Animal Control

Lost Pets

If you lose a pet, you should immediately report the missing pet to both:

  • Burr Ridge Police Department's non-emergency number at 630-323-8181
  • DuPage County Animal Services at 630-407-2800
  • Cook County Animal Services at 312-747-1406

Animal Noise Regulation

The Burr Ridge Police Department enforces the portion of the Burr Ridge Municipal Code that regulates the habitual barking, howling, whining, or yowling of dogs or cats. Under Burr Ridge Municipal Code Section 6-2-11, lit is a violation for anyone to keep an animal that habitually disturbs the peace by loud noises at any time of the day or night.

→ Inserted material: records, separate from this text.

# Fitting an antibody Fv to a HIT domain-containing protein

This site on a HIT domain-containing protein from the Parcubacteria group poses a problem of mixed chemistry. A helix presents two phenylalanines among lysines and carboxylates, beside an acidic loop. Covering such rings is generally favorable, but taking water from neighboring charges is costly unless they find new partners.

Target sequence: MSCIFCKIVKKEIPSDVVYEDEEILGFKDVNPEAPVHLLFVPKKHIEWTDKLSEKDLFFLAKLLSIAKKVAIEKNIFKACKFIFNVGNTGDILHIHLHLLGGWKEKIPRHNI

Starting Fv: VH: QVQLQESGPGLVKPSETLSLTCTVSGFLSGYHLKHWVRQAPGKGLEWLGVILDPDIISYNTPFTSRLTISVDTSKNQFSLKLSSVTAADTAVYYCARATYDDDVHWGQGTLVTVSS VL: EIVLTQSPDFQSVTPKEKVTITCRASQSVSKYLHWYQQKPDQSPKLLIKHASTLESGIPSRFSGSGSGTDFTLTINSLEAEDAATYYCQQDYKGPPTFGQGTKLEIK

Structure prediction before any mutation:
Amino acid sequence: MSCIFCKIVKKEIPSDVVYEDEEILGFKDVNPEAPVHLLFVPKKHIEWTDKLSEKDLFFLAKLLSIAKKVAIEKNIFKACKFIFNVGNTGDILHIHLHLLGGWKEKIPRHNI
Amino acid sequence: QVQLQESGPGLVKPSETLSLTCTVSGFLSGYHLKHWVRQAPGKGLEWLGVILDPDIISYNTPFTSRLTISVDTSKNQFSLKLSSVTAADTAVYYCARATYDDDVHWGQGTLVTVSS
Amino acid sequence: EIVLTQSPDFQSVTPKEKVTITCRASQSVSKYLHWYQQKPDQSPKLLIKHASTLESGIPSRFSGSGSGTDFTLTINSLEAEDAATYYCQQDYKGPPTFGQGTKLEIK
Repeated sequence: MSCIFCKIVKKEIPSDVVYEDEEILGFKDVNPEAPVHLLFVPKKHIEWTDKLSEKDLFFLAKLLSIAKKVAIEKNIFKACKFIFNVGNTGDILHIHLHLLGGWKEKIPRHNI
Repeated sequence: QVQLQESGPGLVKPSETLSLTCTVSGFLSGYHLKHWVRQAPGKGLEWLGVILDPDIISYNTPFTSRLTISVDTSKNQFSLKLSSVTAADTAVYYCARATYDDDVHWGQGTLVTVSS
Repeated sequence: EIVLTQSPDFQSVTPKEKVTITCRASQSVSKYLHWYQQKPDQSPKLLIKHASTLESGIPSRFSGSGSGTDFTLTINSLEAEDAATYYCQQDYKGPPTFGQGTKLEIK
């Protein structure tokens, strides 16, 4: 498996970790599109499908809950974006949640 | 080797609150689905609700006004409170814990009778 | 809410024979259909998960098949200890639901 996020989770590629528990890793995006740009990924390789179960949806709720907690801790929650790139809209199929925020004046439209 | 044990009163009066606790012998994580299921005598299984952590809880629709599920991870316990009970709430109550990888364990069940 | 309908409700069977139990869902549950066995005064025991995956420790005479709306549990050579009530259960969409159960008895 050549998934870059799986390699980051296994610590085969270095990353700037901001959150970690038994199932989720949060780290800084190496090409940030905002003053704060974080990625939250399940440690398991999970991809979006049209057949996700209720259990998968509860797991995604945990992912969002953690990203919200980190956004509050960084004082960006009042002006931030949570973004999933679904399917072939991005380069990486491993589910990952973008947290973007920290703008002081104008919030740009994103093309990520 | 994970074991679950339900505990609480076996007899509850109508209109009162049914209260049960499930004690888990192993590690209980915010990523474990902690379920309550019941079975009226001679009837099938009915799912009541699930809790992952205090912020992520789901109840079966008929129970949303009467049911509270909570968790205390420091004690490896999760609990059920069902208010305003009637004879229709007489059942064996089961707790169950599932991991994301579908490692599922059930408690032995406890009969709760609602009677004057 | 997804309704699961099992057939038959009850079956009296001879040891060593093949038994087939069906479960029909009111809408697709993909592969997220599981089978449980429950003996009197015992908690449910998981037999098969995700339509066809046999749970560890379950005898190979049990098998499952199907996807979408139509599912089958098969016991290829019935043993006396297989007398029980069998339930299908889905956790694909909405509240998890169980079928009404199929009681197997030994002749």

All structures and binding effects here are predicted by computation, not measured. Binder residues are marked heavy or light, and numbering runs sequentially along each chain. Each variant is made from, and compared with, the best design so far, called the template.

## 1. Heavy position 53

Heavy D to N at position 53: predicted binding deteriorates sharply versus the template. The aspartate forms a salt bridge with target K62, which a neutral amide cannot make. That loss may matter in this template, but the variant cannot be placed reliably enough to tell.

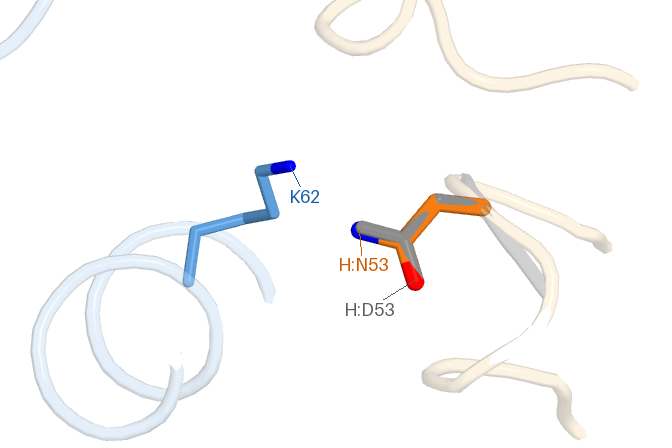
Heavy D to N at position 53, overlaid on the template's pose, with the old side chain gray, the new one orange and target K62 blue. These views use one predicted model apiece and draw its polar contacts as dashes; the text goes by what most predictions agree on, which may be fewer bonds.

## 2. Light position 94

Please be a good neighbor by adhering to the Village’s animal noise regulations.

Excrement Removal

The Village of Burr Ridge requires animal owners and caregivers to clean up their pets’ excrement from other people’s property. Not cleaning up after your pet’s waste violates Section 6-1-7 of the Burr Ridge Municipal Code.

Leash Laws

For the safety of our community and pets, the Village of Burr Ridge requires dogs and cats to be on a leash. See Section 6-2-4 of the Burr Ridge Municipal Code for more information.

Nuisance Wildlife

Do Not Feed Wild Animals

Feeding wild animals such as coyotes violates the Village code, and violators can face fines. Please do your part to make sure wild animals such as coyotes are not fed – either intentionally or unintentionally.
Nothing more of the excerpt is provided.